◆ Work instruction
After locating the line that contains "Asn13His was expected" in the records below, write out exactly that line and each line after it through the one that contains "## Step 4: Arg53Val", and nothing else.

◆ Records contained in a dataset
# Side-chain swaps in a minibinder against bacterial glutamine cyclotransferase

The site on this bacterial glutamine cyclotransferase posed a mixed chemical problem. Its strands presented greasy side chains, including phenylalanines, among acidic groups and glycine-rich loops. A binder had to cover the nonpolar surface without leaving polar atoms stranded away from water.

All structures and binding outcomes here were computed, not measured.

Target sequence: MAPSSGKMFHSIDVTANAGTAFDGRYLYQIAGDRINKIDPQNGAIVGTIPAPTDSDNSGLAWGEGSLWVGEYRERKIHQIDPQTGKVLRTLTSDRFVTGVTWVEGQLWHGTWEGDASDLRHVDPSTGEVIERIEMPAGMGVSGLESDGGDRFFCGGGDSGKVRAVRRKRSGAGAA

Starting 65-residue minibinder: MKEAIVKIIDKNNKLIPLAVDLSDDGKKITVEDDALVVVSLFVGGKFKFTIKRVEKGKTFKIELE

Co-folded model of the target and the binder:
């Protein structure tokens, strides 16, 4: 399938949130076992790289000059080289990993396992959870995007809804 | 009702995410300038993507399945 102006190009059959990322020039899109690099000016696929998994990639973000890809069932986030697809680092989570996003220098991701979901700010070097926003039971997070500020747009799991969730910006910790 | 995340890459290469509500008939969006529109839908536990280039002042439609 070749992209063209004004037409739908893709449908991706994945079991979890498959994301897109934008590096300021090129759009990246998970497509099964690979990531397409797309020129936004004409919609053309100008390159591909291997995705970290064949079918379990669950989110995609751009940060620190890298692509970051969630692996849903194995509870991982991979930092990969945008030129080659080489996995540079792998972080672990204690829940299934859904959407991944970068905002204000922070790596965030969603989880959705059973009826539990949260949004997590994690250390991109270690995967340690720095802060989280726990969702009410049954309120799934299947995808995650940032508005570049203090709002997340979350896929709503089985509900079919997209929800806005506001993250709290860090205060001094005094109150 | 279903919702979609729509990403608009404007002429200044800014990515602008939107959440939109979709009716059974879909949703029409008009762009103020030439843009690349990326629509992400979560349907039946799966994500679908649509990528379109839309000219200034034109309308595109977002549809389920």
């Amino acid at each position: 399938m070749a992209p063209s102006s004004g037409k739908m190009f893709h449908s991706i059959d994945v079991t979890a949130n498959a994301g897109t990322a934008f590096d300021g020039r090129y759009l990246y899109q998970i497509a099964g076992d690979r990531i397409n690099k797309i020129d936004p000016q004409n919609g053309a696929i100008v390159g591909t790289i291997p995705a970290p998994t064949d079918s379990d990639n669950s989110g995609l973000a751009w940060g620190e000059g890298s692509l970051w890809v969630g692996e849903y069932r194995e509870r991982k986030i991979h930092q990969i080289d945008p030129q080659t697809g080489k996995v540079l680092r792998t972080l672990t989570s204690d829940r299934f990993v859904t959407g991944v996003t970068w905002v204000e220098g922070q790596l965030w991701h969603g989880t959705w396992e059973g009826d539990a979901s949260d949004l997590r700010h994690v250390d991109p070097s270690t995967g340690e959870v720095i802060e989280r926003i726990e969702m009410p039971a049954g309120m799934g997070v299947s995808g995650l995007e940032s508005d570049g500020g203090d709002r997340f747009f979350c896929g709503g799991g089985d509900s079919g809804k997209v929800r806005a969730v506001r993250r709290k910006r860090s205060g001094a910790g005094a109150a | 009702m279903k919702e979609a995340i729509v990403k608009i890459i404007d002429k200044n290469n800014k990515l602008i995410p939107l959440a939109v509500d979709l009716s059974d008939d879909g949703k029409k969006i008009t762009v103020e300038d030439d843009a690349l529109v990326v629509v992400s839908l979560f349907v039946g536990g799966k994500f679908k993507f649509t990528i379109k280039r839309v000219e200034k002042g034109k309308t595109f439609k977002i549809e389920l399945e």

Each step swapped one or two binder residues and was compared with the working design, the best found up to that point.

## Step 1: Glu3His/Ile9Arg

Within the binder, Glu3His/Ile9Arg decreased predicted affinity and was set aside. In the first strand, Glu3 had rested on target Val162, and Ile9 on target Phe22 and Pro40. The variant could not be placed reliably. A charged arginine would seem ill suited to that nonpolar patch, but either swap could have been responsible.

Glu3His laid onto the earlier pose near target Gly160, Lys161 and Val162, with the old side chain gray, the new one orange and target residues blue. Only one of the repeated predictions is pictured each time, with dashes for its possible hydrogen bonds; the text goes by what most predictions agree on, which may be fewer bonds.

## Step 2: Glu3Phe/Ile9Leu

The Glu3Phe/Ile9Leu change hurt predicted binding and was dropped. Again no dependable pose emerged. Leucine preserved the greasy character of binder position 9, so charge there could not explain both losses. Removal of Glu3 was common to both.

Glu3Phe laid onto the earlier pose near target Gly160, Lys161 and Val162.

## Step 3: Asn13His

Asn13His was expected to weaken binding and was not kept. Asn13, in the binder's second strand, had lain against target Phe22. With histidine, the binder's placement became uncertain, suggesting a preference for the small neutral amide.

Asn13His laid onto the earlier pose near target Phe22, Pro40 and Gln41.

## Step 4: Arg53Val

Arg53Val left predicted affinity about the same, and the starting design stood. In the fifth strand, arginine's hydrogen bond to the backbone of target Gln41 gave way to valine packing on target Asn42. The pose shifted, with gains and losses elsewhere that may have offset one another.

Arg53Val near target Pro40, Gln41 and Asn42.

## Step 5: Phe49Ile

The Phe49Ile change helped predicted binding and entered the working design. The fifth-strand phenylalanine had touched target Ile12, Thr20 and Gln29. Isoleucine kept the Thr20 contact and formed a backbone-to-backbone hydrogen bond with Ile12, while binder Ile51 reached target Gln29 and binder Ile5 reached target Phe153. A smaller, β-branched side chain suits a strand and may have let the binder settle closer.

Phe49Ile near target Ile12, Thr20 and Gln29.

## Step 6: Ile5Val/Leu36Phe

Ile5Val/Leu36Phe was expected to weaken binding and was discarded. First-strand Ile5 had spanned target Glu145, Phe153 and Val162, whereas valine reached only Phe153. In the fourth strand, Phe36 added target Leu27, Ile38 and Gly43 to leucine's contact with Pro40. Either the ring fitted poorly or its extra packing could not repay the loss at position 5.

◆ Written solution
Asn13His was expected to weaken binding and was not kept. Asn13, in the binder's second strand, had lain against target Phe22. With histidine, the binder's placement became uncertain, suggesting a preference for the small neutral amide.

Asn13His laid onto the earlier pose near target Phe22, Pro40 and Gln41.

## Step 4: Arg53Val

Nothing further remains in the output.